Travel tends to be very disruptive to my self-care rhythms. This year I made a promise to myself that I would maintain my exercise and nutrition habits even when away from home. For years now, I’ve packed a portable yoga mat and strap in my suitcase, but they’ve often gone unused. This year, I’ve used them consistently while traveling. And I’ve added a set of resistance bands so that I can do my strength training on the road. It’s a personal point of pride to say that I’ve exercised in six states this year. The trip to Calvin was no exception. I did strength training, yoga, and got plenty of cardio. In fact, I closed all three rings on my Apple Watch everyday of the trip!
Despite that progress, I’m ready to ease into the rhythms of summer. My next book project is starting to bubble up and I need space and time to dream. That, for me, requires personal daily rhythms of meditation, exercise, reading, and writing, rhythms that are hard to maintain under the constant pressure of classes and speaking. One of the oddities about academia is that we are expected to write but we aren’t given time for it. Summer is when faculty do the work required for tenure and promotion.

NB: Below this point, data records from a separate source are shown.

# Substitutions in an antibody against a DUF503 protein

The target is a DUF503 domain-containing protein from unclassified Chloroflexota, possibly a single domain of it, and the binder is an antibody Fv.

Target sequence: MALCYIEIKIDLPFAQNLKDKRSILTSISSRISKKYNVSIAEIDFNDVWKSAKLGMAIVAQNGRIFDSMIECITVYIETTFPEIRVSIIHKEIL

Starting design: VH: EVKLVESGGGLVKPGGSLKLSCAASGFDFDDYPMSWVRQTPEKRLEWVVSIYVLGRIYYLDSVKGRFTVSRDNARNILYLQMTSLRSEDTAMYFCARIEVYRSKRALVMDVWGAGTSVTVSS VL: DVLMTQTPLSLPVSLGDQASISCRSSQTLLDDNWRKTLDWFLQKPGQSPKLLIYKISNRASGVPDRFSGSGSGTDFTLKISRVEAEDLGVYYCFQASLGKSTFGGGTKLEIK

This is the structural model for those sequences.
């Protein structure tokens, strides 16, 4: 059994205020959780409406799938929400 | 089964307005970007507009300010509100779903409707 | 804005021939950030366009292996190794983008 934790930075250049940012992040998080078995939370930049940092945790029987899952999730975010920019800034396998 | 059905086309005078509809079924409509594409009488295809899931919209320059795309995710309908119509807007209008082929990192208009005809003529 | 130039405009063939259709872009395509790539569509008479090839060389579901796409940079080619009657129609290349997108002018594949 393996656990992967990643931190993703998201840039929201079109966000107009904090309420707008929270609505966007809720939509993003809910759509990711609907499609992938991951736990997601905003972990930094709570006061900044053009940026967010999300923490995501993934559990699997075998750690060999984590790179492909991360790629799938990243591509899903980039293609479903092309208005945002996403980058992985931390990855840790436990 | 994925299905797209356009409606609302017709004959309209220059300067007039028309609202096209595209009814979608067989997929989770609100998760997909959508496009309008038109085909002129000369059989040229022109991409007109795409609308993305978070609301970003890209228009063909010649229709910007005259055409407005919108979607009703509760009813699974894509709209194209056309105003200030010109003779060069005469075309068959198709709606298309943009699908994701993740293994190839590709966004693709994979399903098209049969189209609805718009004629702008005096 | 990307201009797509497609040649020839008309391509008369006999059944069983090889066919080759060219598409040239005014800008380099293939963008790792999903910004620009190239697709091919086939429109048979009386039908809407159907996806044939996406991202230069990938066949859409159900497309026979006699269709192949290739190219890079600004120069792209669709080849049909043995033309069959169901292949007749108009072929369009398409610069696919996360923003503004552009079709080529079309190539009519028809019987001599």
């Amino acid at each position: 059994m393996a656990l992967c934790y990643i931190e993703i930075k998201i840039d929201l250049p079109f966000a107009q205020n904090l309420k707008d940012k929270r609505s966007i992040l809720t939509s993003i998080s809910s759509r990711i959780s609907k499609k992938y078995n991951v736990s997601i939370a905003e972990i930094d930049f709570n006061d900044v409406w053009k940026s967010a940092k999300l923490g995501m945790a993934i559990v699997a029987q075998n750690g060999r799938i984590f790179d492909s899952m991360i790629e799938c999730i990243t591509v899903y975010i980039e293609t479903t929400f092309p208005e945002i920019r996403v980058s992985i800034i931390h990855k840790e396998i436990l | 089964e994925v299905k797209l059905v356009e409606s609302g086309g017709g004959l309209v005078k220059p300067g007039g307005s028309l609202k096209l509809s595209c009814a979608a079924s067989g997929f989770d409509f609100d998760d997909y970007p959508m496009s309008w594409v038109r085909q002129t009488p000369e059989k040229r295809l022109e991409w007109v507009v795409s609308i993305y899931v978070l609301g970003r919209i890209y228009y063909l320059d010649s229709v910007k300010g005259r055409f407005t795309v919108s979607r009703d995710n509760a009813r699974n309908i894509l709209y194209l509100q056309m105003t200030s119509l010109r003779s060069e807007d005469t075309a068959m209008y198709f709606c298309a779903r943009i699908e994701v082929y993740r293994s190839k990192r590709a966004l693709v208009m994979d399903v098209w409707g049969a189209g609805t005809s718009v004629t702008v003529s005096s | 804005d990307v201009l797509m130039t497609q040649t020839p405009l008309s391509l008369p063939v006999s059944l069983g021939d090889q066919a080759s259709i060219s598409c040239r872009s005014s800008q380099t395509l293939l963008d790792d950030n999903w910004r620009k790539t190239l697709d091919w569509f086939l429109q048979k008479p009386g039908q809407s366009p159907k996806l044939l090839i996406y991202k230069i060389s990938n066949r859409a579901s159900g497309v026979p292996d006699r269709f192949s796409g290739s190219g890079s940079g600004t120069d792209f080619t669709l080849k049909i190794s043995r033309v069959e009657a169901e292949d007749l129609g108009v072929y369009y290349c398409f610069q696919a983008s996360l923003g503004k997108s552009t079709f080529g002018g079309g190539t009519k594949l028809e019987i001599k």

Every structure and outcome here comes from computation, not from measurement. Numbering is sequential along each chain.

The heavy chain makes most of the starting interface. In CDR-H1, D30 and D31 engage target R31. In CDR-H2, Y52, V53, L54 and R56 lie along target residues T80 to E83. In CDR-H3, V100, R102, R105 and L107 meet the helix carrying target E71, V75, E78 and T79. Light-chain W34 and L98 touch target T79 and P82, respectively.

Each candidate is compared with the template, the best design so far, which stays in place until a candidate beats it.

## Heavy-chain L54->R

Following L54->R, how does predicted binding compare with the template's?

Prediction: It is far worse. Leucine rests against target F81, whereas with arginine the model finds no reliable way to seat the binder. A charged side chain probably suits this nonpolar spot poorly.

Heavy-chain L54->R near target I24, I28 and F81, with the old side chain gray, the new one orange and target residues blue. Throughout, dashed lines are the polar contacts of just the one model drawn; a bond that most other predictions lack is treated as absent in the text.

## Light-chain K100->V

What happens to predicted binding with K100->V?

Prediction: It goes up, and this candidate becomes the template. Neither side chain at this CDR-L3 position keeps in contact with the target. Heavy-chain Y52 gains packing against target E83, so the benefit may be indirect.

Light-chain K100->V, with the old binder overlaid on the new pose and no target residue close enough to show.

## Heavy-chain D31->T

I really dislike cleaning, but spring cleaning for me is about clearing the way to reclaim my time: my time for meditation and exercise; my time for hanging out with family at the grill and with neighbors at the pool; my time for doing the work that is most meaningful to me. So over the next month, I’ll be putting things back in their proper places, discarding what I no longer need, and dusting off some things that have been neglected. Pretty soon the sign is going up on my schedule and my to-do list: “closed for cleaning.”
While I'm glad you'll get some time for "spring cleaning" soon - I am very much looking forward to hearing you speak at the ACPE Conference in Pittsburgh next month. And if it helps you to have a yoga buddy or gym partner, while you're there, let me know!